To be precise, HFCS-55 is 55% fructose. Commonly used varieties of HFCS include HFCS-42, HFCS-55, and HFCS-90, containing the percentages of fructose indicated by the number, though HFCS-55 is the most commonly used form due to its near-equivalency in sweetness to sucrose.
The amount of free fructose should not be dismissed so readily, as starch requires breakdown into glucose via amylase enzymes, thus "flattening the curve" of its concentration in the blood.
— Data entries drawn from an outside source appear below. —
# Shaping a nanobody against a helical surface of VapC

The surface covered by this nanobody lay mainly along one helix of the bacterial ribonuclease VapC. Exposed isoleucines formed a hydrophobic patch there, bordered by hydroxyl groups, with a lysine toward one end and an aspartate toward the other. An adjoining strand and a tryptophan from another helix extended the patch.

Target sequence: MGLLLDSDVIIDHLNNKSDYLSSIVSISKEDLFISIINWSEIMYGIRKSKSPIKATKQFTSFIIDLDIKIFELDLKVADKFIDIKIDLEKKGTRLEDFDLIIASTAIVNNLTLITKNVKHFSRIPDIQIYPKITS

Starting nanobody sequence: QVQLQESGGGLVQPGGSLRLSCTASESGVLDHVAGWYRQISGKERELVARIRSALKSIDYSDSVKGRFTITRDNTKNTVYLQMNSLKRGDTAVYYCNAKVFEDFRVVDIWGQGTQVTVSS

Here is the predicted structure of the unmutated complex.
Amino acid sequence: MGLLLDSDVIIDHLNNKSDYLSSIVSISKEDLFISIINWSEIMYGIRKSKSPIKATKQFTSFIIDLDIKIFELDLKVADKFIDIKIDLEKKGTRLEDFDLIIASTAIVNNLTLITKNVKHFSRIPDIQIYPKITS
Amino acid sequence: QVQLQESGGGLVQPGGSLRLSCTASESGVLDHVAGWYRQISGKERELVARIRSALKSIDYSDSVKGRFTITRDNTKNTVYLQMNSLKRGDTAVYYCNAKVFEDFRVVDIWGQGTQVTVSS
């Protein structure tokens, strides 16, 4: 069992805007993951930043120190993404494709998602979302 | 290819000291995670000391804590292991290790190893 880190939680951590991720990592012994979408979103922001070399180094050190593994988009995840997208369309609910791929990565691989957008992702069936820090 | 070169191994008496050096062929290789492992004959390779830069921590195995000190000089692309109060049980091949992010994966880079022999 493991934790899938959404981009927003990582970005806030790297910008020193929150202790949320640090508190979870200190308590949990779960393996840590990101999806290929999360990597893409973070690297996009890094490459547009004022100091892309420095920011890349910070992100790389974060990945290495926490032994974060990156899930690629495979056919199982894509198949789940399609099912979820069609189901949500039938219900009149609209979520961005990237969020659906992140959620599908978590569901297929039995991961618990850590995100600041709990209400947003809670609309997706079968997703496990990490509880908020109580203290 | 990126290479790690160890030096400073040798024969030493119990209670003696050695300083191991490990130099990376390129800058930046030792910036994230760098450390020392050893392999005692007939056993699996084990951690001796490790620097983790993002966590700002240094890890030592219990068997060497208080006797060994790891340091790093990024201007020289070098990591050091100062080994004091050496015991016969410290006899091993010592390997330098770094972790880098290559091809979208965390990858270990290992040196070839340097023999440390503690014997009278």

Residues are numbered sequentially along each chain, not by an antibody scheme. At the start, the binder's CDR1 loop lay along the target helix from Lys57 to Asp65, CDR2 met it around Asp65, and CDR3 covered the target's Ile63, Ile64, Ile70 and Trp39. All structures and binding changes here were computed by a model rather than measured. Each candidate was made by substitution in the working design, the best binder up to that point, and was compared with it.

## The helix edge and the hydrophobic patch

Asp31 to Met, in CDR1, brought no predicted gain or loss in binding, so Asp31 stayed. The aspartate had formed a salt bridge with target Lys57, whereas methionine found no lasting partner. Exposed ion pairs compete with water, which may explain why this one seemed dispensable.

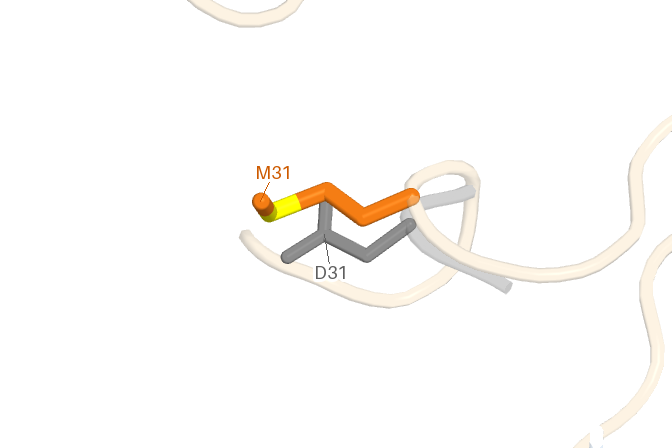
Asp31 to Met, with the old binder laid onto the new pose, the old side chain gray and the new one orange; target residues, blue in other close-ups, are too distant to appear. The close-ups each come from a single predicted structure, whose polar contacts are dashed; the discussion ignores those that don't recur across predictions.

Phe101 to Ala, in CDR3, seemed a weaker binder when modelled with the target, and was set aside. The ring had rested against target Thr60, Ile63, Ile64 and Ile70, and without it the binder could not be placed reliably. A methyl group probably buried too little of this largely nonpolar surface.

Free fructose is rapidly absorbed and the resultant relatively high concentrations induce specific negative effects in the body:
"The activity of fructokinase (KHK) is different from the other hexokinases by virtue of the fact that it induces transient ATP depletion in the cell. The mechanism is due to the fact that fructokinase (KHK) rapidly phosphorylates fructose to fructose-1-phosphate resulting in marked ATP depletion. The activity of fructokinase (KHK) is not subject to feed-back inhibition such as is the case for glucose metabolism, thus the ATP depletion is profound. Since the majority of fructose metabolism occurs in the liver, the effects of this ATP depletion are exerted on numerous important hepatic metabolic processes." (https://themedicalbiochemistrypage.org/fructose-metabolism/)
Furthermore:
"In contrast to the anorexigenic effect of hypothalamic glucose metabolism, the metabolism of fructose in the brain exerts an orexigenic effect. ... Since hypothalamic fructose metabolism bypasses this important regulatory step its metabolism rapidly depletes ATP in the hypothalamus. ... Therefore, although glucose and fructose utilize the same signaling pathway to control food intake they act in an inverse manner and have reciprocal effects on the level of hypothalamic malonyl-CoA." (ibid.)
Which is to say, free fructose promotes hunger while starch/glucose metabolism stimulates satiety.